À la veille du long week-end de l’Ascension, l’un des plus chargés de l’année sur les routes, la Fondation Vinci Autoroutes publie les résultats de son 16e « Baromètre de la conduite responsable ». Réalisée par Ipsos auprès de 12 100 personnes dans 11 pays européens*, cette vaste enquête annuelle dresse un état des lieux des comportements et représentations des Européens au volant. Elle permet de suivre l’évolution des conduites à risque et des bonnes pratiques pour contribuer notamment à mieux orienter les messages de prévention, dans un contexte marqué par une augmentation du nombre de tués sur les routes en 2025, avec 3 600 personnes décédées (+2,1 %). Quelques conclusions émanent de cette enquête, que voici :
- Des comportements à risque persistants qui confirment une sous-estimation des dangers : 88 % des conducteurs français déclarent dépasser de quelques kilomètres/heures la limitation de vitesse indiquée ; 35 % déclarent qu’il leur arrive de prendre le volant alors qu’ils se sentent très fatigués.
- L’ultra-connectivité impacte l’attention des automobilistes au mépris de la sécurité : 62 % téléphonent au volant et 36 % utilisent des applications pour signaler un événement aux autres.

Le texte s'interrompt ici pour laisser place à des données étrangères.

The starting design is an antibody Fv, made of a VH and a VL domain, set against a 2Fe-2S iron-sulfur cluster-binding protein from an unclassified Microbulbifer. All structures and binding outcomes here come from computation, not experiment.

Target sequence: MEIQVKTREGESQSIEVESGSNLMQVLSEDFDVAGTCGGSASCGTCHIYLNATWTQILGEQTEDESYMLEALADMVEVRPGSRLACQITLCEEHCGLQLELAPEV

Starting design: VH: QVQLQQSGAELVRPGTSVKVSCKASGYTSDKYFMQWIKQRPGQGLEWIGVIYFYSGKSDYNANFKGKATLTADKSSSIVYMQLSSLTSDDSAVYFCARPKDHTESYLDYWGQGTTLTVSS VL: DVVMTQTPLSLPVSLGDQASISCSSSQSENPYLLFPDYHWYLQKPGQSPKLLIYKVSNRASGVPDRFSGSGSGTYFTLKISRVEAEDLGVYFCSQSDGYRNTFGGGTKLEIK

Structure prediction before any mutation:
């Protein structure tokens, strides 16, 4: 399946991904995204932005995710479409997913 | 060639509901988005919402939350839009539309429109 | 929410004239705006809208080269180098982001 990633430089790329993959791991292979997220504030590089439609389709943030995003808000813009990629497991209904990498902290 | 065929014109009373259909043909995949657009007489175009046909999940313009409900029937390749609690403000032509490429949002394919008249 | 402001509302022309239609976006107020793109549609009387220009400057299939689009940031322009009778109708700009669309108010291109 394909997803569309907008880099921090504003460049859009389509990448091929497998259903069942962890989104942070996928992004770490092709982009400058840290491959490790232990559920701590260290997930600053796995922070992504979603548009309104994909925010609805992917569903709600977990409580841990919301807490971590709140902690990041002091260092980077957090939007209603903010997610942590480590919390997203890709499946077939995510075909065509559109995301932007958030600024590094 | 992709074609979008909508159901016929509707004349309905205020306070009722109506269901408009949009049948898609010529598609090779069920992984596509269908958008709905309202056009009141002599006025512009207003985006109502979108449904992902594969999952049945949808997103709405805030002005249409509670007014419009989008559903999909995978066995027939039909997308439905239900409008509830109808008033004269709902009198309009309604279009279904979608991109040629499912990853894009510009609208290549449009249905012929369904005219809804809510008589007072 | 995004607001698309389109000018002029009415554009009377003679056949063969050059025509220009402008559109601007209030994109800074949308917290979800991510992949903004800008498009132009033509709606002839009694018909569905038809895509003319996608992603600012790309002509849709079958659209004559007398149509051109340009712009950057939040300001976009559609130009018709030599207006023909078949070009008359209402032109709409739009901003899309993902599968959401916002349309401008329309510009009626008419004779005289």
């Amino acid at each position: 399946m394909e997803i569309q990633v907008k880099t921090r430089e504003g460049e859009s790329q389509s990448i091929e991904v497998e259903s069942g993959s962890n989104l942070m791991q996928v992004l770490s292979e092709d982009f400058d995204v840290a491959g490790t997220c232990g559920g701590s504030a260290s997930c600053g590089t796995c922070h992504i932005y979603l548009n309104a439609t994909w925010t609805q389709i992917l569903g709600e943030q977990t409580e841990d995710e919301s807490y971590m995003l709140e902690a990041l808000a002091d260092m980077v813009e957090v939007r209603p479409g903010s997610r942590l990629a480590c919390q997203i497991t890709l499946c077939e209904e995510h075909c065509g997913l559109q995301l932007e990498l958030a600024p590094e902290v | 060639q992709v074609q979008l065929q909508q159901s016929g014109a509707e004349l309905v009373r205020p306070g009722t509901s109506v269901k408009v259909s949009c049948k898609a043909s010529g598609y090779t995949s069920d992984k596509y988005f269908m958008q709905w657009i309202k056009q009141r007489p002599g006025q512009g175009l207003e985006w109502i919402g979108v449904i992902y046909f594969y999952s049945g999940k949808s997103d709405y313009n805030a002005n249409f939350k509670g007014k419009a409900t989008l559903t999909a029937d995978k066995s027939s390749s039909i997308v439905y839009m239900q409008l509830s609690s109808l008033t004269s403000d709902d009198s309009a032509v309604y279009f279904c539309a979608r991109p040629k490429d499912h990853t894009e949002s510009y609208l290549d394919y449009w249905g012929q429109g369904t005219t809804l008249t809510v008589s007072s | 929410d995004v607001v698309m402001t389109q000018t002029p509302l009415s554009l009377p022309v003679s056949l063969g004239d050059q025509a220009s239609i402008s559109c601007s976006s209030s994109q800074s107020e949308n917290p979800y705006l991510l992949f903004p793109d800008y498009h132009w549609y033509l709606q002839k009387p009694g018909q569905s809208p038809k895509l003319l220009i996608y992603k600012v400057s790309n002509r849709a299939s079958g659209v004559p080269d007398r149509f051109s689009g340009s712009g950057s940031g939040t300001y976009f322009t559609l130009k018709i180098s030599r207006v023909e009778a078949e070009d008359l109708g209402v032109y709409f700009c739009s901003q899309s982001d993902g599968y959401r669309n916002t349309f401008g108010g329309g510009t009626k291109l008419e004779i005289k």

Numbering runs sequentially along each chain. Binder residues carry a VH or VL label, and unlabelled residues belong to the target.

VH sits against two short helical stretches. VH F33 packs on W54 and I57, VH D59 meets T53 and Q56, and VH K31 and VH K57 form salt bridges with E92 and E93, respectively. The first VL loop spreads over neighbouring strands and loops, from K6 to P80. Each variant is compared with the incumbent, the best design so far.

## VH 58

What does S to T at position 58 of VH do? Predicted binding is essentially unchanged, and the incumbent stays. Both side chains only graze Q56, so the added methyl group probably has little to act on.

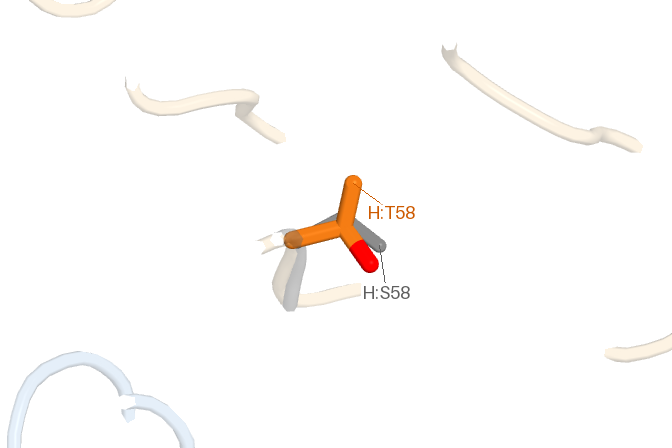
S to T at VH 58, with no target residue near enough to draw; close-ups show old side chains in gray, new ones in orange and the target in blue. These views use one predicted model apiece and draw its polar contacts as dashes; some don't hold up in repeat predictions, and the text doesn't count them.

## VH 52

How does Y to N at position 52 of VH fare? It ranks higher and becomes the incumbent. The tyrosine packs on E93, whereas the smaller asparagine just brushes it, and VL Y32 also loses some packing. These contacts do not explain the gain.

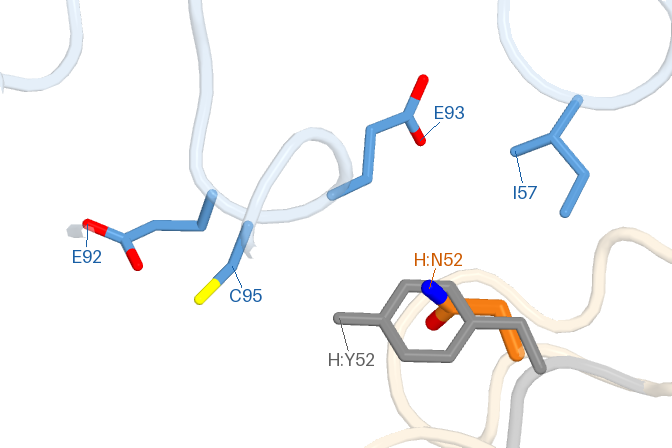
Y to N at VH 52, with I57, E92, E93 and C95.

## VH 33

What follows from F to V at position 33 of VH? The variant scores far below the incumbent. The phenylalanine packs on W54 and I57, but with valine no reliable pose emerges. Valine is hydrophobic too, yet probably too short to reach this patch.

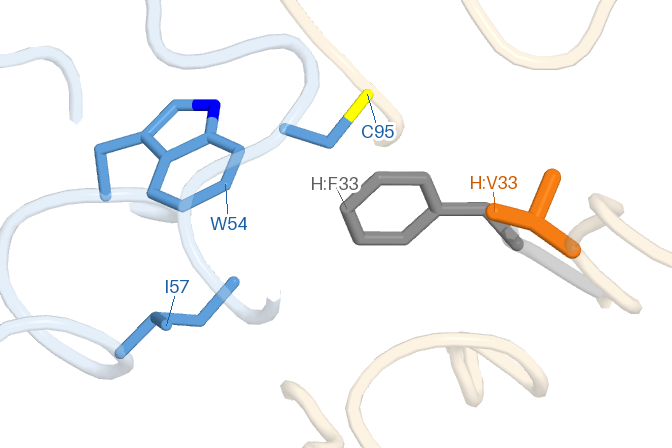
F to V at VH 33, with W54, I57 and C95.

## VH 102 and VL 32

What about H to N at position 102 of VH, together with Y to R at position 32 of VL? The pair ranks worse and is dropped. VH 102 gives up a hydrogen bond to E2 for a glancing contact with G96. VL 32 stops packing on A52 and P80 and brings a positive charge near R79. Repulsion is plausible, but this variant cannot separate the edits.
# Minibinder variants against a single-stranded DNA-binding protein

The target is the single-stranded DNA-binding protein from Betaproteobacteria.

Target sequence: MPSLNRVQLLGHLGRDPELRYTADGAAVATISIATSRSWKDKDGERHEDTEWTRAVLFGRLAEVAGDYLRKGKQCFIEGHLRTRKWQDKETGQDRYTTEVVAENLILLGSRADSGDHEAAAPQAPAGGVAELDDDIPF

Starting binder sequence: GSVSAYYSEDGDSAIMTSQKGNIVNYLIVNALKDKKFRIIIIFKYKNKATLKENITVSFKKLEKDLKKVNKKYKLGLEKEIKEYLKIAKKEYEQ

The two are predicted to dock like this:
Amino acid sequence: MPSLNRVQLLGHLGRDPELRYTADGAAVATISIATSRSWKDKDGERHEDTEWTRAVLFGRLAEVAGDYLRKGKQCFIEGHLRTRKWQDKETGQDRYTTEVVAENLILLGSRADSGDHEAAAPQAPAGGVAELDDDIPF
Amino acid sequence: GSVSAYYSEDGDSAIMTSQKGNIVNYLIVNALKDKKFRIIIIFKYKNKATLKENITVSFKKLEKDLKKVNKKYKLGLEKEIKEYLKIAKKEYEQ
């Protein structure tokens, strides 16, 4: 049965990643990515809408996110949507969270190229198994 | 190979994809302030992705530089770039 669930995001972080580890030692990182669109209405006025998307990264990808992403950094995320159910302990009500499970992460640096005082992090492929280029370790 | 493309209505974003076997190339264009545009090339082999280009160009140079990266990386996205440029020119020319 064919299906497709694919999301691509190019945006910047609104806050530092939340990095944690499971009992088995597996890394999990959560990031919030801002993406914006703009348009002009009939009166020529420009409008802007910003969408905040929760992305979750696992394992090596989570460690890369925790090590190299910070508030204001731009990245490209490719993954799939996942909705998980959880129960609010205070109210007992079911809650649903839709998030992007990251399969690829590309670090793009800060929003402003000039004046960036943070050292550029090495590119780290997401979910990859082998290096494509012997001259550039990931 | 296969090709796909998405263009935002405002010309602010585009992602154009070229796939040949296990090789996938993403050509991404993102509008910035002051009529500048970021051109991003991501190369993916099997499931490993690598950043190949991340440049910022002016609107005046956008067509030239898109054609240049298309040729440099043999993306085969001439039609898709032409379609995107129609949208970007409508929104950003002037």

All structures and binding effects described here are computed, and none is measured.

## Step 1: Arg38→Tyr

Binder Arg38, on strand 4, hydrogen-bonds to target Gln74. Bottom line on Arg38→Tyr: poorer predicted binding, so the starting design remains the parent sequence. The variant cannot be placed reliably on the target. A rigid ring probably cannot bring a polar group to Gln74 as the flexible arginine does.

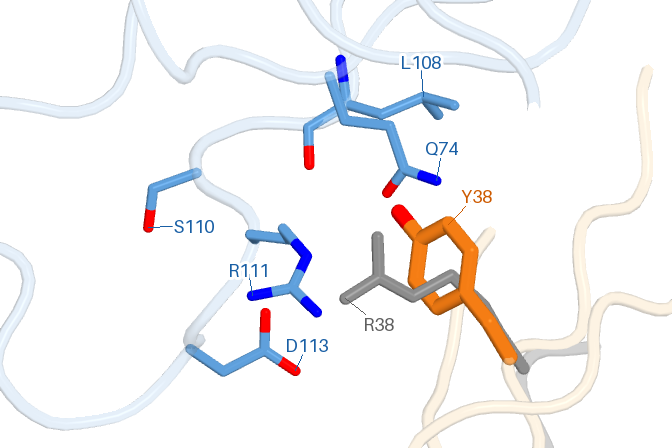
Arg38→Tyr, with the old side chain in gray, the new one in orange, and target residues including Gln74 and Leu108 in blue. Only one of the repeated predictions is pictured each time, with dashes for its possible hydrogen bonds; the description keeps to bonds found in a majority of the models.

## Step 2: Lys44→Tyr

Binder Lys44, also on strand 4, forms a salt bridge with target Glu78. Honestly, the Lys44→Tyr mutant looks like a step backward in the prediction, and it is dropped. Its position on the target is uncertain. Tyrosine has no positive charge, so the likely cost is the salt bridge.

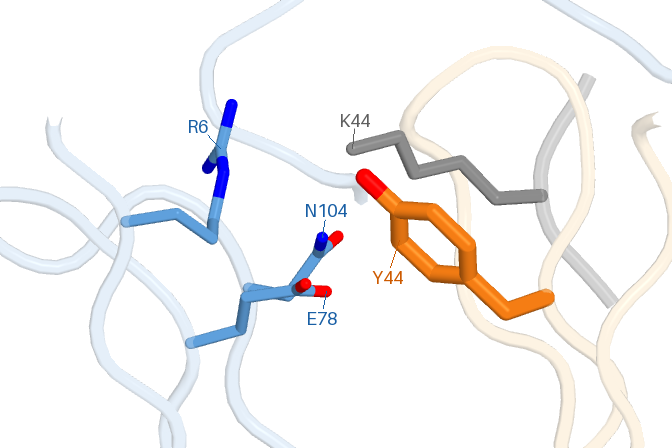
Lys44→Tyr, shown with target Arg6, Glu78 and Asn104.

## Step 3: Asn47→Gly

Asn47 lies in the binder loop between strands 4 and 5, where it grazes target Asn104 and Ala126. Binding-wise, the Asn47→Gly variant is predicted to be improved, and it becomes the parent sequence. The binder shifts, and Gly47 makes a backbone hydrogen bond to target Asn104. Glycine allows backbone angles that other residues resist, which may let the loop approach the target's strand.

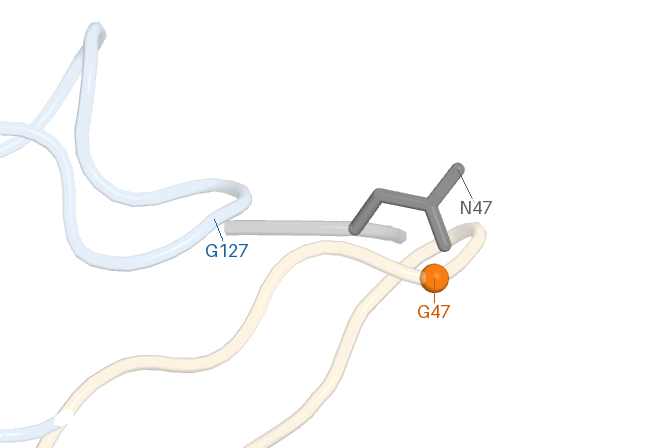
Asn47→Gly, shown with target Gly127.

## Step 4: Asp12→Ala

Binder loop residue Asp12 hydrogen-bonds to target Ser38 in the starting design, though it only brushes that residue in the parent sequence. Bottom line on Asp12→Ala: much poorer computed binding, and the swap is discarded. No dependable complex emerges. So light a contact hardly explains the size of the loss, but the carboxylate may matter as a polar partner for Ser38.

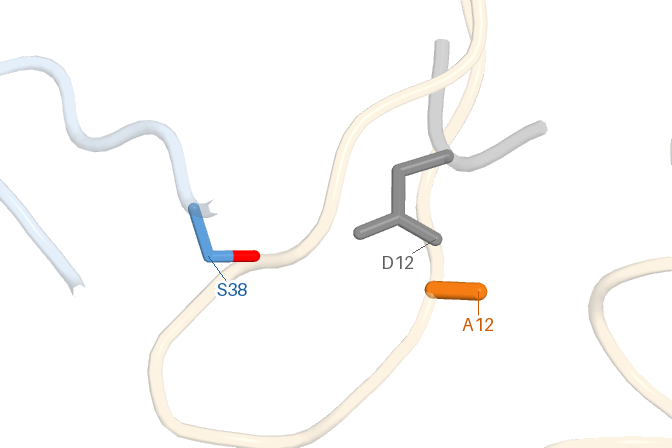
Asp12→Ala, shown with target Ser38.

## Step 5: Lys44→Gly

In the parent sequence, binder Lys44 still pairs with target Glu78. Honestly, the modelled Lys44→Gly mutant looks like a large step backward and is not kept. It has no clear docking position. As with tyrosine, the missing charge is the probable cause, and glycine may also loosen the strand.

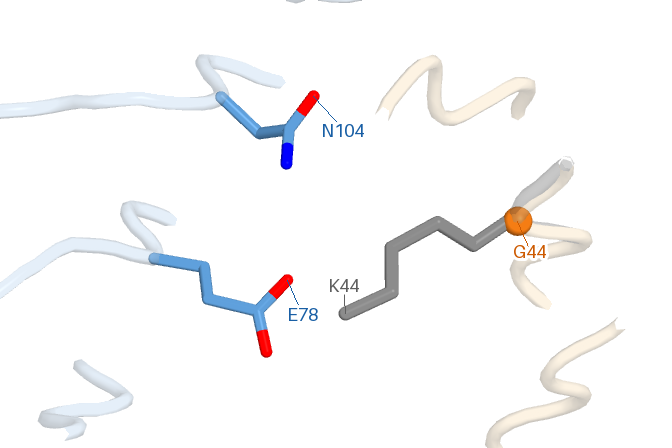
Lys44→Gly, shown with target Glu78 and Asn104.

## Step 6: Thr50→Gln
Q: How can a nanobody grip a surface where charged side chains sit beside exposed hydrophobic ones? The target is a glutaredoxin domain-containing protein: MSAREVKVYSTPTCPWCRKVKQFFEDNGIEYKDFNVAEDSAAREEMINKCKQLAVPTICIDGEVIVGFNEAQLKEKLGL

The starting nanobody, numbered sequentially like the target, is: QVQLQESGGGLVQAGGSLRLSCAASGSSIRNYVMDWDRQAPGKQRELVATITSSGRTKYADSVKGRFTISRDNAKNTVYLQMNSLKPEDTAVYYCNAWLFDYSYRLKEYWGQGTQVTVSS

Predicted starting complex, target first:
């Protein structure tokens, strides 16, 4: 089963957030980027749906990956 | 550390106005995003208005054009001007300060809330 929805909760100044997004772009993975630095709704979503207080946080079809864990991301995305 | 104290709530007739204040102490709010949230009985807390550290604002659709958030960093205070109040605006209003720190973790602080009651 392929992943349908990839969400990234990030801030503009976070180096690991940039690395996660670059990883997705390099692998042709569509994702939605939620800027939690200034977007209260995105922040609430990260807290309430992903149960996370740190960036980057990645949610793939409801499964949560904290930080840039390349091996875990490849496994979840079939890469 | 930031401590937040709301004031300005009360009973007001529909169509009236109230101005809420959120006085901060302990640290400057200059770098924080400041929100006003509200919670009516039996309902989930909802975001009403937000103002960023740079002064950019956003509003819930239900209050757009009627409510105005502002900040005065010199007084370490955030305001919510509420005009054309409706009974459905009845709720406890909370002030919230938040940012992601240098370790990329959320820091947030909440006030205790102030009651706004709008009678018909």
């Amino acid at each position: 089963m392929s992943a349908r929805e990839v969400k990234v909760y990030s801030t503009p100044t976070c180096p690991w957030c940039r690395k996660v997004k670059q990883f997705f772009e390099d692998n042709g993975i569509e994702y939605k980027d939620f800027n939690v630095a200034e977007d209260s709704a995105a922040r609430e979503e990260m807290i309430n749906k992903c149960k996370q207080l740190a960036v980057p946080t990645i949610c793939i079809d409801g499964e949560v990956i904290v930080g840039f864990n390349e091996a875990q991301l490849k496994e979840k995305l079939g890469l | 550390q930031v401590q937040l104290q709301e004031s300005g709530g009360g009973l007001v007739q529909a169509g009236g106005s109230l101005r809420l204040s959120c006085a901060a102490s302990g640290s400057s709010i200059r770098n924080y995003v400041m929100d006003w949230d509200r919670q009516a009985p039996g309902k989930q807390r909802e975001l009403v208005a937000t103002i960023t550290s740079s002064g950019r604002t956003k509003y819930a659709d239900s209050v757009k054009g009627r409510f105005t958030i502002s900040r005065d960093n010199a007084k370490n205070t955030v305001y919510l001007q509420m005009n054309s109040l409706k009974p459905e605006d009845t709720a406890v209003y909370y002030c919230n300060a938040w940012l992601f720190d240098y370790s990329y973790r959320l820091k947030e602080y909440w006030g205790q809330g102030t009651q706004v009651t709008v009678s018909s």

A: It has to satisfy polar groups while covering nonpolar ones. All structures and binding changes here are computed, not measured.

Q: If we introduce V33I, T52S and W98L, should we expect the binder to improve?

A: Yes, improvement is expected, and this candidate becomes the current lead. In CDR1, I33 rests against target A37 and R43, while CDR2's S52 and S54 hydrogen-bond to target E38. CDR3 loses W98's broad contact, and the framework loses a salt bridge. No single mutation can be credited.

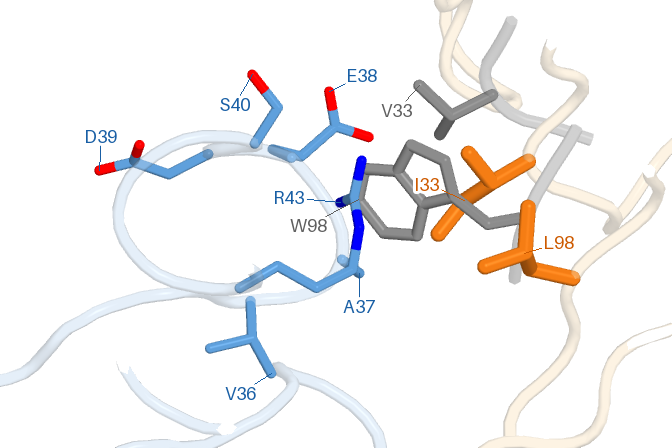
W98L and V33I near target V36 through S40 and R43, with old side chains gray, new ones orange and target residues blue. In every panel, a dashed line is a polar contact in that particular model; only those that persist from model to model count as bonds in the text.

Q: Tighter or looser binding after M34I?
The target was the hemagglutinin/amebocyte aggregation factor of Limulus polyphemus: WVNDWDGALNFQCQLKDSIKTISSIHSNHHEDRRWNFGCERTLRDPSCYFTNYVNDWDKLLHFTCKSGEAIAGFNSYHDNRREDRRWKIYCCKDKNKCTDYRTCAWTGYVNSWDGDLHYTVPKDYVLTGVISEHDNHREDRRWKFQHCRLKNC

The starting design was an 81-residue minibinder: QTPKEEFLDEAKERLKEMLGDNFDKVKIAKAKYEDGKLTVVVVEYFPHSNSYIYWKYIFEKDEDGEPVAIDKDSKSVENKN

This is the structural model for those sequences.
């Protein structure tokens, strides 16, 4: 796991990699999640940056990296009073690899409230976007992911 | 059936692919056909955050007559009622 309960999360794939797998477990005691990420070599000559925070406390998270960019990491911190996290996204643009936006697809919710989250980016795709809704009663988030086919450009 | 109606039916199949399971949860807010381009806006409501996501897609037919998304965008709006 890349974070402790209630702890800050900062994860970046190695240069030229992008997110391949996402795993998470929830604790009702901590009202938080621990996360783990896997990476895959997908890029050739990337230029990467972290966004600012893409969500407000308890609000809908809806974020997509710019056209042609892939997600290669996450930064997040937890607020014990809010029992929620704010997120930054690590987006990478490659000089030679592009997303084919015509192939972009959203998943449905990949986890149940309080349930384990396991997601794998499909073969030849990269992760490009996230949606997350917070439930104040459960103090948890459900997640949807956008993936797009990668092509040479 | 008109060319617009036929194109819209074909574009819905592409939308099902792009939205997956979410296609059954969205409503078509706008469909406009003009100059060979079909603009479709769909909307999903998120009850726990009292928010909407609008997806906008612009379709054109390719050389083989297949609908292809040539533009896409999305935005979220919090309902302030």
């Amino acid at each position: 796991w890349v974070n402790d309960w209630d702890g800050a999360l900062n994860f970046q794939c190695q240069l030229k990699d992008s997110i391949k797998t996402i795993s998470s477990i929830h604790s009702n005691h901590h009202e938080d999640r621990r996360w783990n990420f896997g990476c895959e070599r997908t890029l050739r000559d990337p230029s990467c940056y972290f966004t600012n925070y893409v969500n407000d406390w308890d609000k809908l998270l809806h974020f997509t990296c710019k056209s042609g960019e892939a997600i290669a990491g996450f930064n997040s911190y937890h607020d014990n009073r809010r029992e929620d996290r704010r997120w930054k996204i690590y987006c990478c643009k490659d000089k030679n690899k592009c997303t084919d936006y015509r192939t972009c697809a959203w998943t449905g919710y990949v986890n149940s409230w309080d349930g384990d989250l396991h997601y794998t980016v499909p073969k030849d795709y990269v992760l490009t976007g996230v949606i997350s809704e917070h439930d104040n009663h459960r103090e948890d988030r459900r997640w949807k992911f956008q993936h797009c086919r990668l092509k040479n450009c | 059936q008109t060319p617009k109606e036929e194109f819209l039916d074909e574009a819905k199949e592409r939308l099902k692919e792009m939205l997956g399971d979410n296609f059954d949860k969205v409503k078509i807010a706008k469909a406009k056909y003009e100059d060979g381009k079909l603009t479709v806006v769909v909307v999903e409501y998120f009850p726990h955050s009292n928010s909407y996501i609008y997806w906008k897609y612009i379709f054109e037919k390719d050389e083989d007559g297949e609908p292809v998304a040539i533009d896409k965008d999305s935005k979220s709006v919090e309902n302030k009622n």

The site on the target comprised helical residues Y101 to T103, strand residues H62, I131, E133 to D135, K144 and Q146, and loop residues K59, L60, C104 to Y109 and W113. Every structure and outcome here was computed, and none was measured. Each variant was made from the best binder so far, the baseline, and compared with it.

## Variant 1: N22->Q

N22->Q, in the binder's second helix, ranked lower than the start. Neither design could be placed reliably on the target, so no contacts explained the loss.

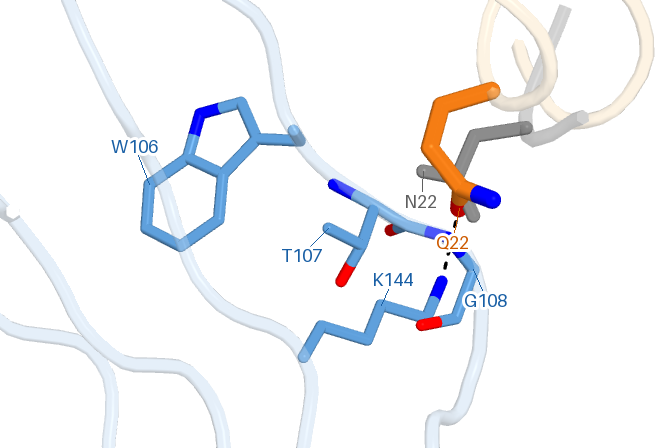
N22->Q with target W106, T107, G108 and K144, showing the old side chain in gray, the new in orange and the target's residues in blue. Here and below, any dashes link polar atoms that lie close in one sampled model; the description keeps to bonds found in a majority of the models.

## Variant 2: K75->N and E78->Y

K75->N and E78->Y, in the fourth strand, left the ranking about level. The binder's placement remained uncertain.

- L’autosatisfaction des conducteurs – « le problème c’est les autres » : 71 % décrivent négativement le comportement des autres conducteurs alors qu’ils sont 98 % à juger positivement leur conduite.
- Les jeunes conducteurs de 16 à 24 ans largement sur-représentés dans les comportements à risque : 49 % envoient ou lisent des SMS (vs. 29 % des conducteurs en général) ou des mails et 6 % d’entre eux conduisent en ayant consommé des drogues — cocaïne, ecstasy, etc. — (vs. 2 % des conducteurs en général). Des chiffres à mettre en parallèle avec la mortalité importante des 18-24 ans sur la route (16 %).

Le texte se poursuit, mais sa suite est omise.